EXERCISE REQUIREMENTS →
Word for word, retype the lines from the one containing "User: Which way" to the one containing "User: Is Y47M" below, keeping both end lines and dropping the pictures.

(AVAILABLE RECORDS begins)

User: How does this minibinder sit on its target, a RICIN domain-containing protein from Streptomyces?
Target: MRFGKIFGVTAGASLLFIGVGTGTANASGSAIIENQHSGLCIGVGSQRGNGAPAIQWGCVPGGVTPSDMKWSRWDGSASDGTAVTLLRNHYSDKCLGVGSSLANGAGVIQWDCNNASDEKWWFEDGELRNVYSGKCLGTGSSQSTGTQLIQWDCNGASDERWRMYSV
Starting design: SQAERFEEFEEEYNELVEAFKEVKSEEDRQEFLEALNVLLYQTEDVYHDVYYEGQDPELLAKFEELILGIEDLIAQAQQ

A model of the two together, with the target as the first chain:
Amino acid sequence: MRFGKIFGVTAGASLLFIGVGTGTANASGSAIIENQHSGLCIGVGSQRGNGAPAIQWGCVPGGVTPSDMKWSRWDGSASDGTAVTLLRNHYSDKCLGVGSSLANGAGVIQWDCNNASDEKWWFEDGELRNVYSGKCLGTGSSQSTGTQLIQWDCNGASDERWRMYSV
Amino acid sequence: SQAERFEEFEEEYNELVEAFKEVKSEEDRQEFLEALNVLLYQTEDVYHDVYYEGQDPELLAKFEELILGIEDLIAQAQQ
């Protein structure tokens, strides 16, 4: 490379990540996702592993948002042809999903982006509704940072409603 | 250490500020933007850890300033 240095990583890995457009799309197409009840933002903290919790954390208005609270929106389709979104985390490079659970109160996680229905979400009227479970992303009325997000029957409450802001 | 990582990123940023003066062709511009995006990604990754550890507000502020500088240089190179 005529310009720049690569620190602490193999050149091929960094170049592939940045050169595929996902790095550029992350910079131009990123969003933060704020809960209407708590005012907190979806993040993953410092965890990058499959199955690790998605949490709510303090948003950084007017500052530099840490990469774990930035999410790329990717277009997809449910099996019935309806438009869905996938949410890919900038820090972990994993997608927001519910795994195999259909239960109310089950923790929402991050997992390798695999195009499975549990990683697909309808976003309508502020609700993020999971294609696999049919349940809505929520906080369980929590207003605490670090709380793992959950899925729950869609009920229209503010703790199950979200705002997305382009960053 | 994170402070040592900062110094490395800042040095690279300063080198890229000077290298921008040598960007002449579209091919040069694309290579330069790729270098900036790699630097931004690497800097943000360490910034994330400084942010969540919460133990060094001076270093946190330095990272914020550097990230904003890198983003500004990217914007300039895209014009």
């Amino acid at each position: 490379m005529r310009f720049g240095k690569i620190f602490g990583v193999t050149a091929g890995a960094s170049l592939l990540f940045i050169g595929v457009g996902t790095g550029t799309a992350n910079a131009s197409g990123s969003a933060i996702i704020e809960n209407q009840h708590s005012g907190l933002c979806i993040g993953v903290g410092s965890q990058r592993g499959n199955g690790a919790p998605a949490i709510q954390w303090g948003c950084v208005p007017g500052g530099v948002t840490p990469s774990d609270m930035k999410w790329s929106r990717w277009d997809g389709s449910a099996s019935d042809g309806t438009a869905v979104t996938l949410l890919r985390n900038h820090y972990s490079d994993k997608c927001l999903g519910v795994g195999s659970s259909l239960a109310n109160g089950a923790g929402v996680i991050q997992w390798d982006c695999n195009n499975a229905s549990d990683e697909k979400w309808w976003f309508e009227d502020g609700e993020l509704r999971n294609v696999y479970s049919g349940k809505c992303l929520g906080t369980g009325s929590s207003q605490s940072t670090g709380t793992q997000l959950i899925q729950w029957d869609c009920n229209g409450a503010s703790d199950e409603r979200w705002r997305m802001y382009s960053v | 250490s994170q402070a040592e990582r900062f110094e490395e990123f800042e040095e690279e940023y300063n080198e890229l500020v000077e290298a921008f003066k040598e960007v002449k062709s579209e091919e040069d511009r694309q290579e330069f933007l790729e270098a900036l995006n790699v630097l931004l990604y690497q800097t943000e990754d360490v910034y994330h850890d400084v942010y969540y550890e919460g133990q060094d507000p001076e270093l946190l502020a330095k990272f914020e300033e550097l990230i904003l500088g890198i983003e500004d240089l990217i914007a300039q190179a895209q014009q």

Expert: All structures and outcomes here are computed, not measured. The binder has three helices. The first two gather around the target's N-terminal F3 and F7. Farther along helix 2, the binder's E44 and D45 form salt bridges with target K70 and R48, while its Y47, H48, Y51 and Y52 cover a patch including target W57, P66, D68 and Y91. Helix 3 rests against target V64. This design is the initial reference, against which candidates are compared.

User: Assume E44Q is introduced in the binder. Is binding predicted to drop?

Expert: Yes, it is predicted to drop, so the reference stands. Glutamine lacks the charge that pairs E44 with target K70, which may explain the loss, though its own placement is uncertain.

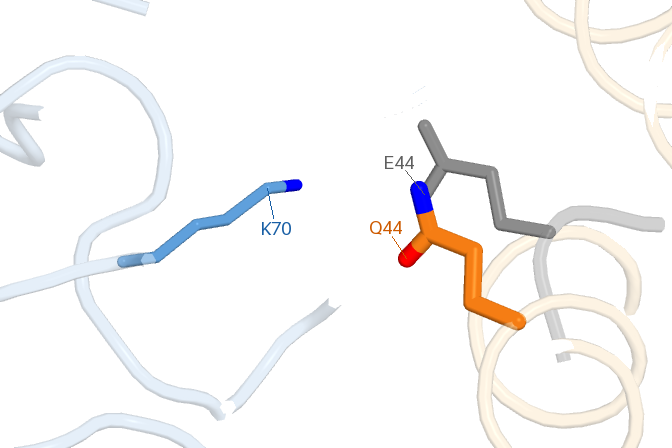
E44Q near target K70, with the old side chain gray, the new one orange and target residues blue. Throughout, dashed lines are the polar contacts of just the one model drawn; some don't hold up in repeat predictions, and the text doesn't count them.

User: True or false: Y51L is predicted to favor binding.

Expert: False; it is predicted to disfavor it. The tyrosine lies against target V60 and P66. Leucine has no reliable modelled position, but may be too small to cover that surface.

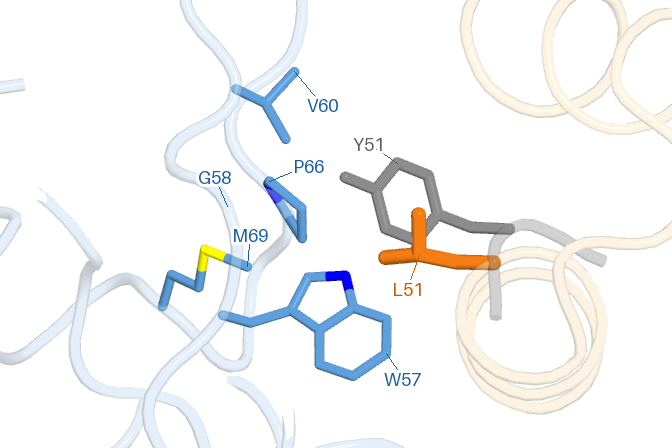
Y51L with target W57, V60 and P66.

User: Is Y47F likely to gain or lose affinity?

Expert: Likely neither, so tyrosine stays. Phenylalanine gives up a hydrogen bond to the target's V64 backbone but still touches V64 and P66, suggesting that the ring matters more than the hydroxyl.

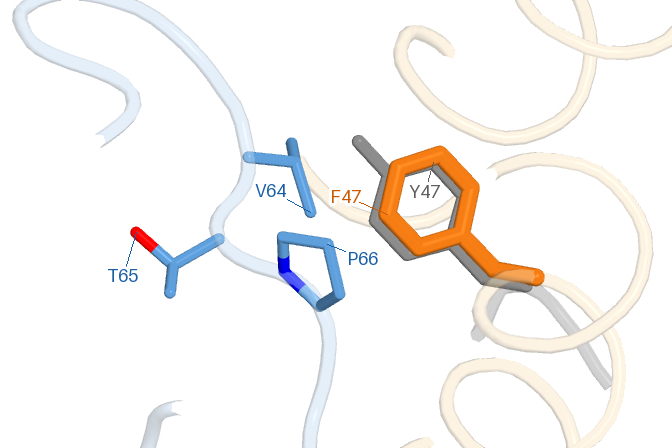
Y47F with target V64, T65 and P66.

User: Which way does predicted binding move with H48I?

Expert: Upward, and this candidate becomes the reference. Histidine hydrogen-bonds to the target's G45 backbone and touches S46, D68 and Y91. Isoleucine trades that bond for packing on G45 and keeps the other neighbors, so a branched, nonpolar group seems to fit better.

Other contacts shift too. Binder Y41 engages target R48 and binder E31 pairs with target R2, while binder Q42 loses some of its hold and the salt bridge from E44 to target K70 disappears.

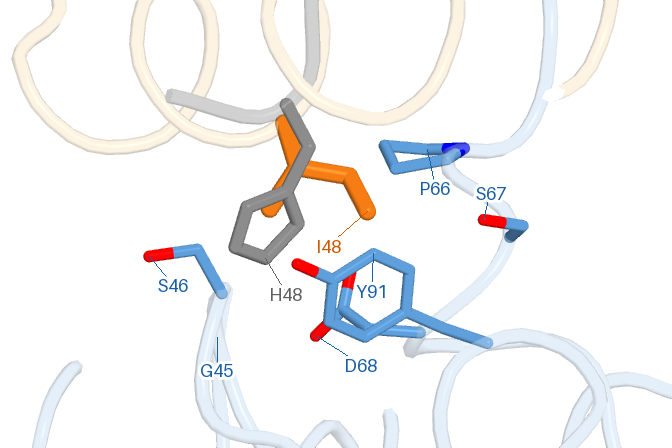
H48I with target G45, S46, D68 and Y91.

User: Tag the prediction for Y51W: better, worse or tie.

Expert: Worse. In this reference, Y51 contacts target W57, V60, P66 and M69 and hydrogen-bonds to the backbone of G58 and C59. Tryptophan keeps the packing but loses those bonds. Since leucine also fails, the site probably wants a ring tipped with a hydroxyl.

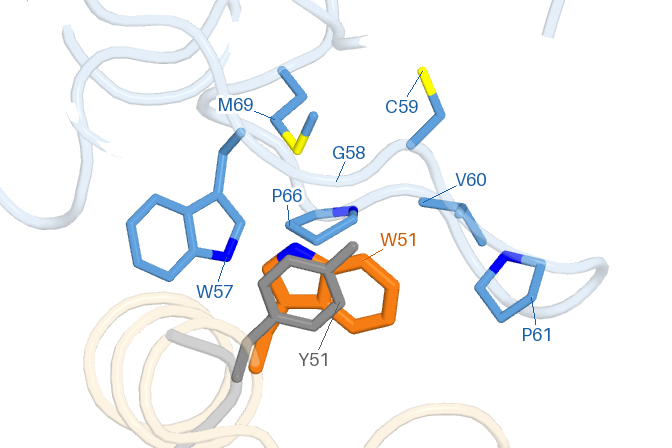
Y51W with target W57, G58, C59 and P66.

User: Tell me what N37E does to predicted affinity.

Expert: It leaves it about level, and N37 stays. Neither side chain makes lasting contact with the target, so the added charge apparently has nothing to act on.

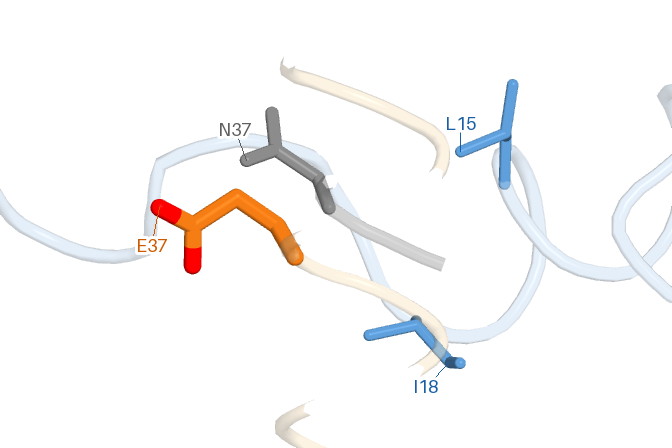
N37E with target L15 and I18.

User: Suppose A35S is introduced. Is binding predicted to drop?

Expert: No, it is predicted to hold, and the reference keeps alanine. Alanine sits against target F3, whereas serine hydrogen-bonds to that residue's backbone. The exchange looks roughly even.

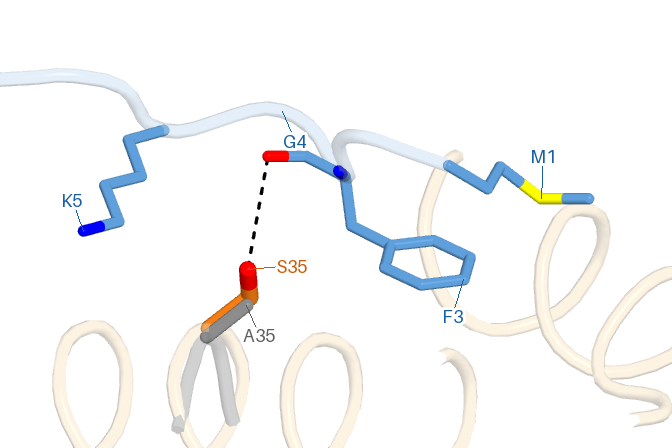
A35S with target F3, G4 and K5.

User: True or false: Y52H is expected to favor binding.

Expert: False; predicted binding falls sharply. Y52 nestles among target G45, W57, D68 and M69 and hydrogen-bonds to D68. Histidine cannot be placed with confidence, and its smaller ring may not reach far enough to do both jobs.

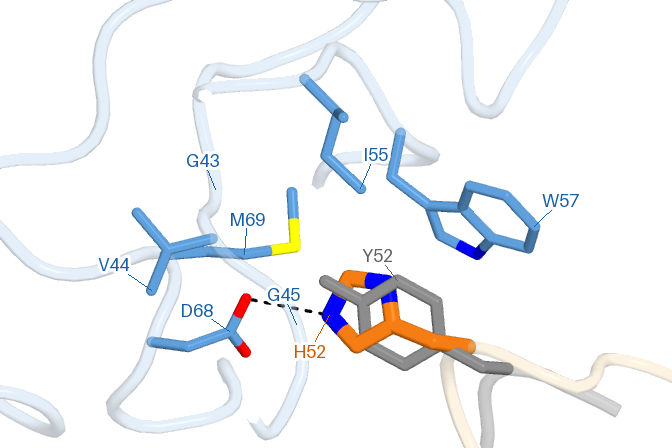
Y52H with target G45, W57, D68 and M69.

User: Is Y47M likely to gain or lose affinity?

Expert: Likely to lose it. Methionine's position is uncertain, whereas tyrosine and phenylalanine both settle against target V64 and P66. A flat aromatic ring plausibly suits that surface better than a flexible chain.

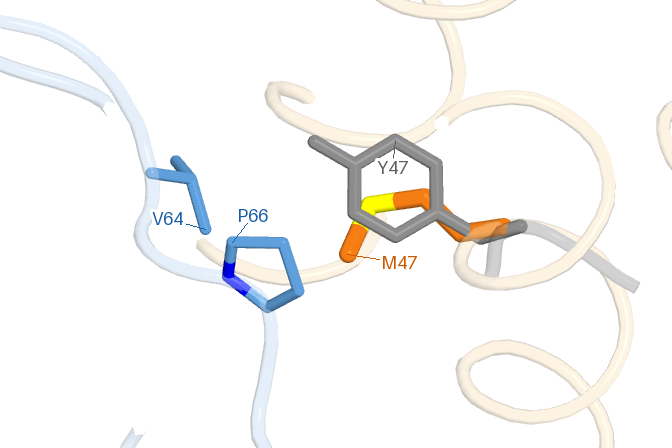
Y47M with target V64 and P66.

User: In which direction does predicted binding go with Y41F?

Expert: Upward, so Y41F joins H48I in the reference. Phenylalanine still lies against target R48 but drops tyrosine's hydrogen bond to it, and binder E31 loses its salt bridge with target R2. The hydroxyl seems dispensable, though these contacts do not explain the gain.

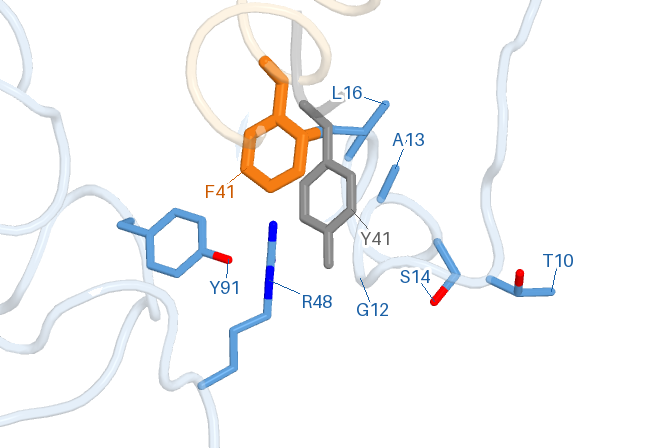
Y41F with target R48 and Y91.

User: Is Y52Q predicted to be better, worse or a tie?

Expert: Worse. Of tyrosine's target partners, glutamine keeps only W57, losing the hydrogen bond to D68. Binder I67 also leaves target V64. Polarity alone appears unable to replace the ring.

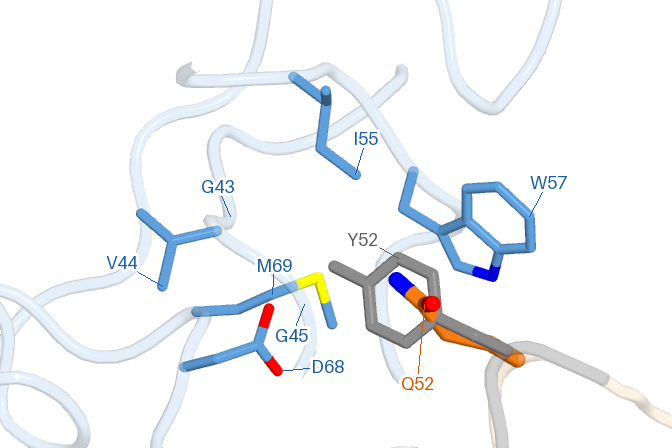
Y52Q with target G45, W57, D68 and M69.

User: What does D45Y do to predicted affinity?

(AVAILABLE RECORDS ends)

RESULT OF THE EXERCISE →
User: Which way does predicted binding move with H48I?

Expert: Upward, and this candidate becomes the reference. Histidine hydrogen-bonds to the target's G45 backbone and touches S46, D68 and Y91. Isoleucine trades that bond for packing on G45 and keeps the other neighbors, so a branched, nonpolar group seems to fit better.

Other contacts shift too. Binder Y41 engages target R48 and binder E31 pairs with target R2, while binder Q42 loses some of its hold and the salt bridge from E44 to target K70 disappears.

H48I with target G45, S46, D68 and Y91.

User: Tag the prediction for Y51W: better, worse or tie.

Expert: Worse. In this reference, Y51 contacts target W57, V60, P66 and M69 and hydrogen-bonds to the backbone of G58 and C59. Tryptophan keeps the packing but loses those bonds. Since leucine also fails, the site probably wants a ring tipped with a hydroxyl.

Y51W with target W57, G58, C59 and P66.

User: Tell me what N37E does to predicted affinity.

Expert: It leaves it about level, and N37 stays. Neither side chain makes lasting contact with the target, so the added charge apparently has nothing to act on.

N37E with target L15 and I18.

User: Suppose A35S is introduced. Is binding predicted to drop?

Expert: No, it is predicted to hold, and the reference keeps alanine. Alanine sits against target F3, whereas serine hydrogen-bonds to that residue's backbone. The exchange looks roughly even.

A35S with target F3, G4 and K5.

User: True or false: Y52H is expected to favor binding.

Expert: False; predicted binding falls sharply. Y52 nestles among target G45, W57, D68 and M69 and hydrogen-bonds to D68. Histidine cannot be placed with confidence, and its smaller ring may not reach far enough to do both jobs.

Y52H with target G45, W57, D68 and M69.

User: Is Y47M likely to gain or lose affinity?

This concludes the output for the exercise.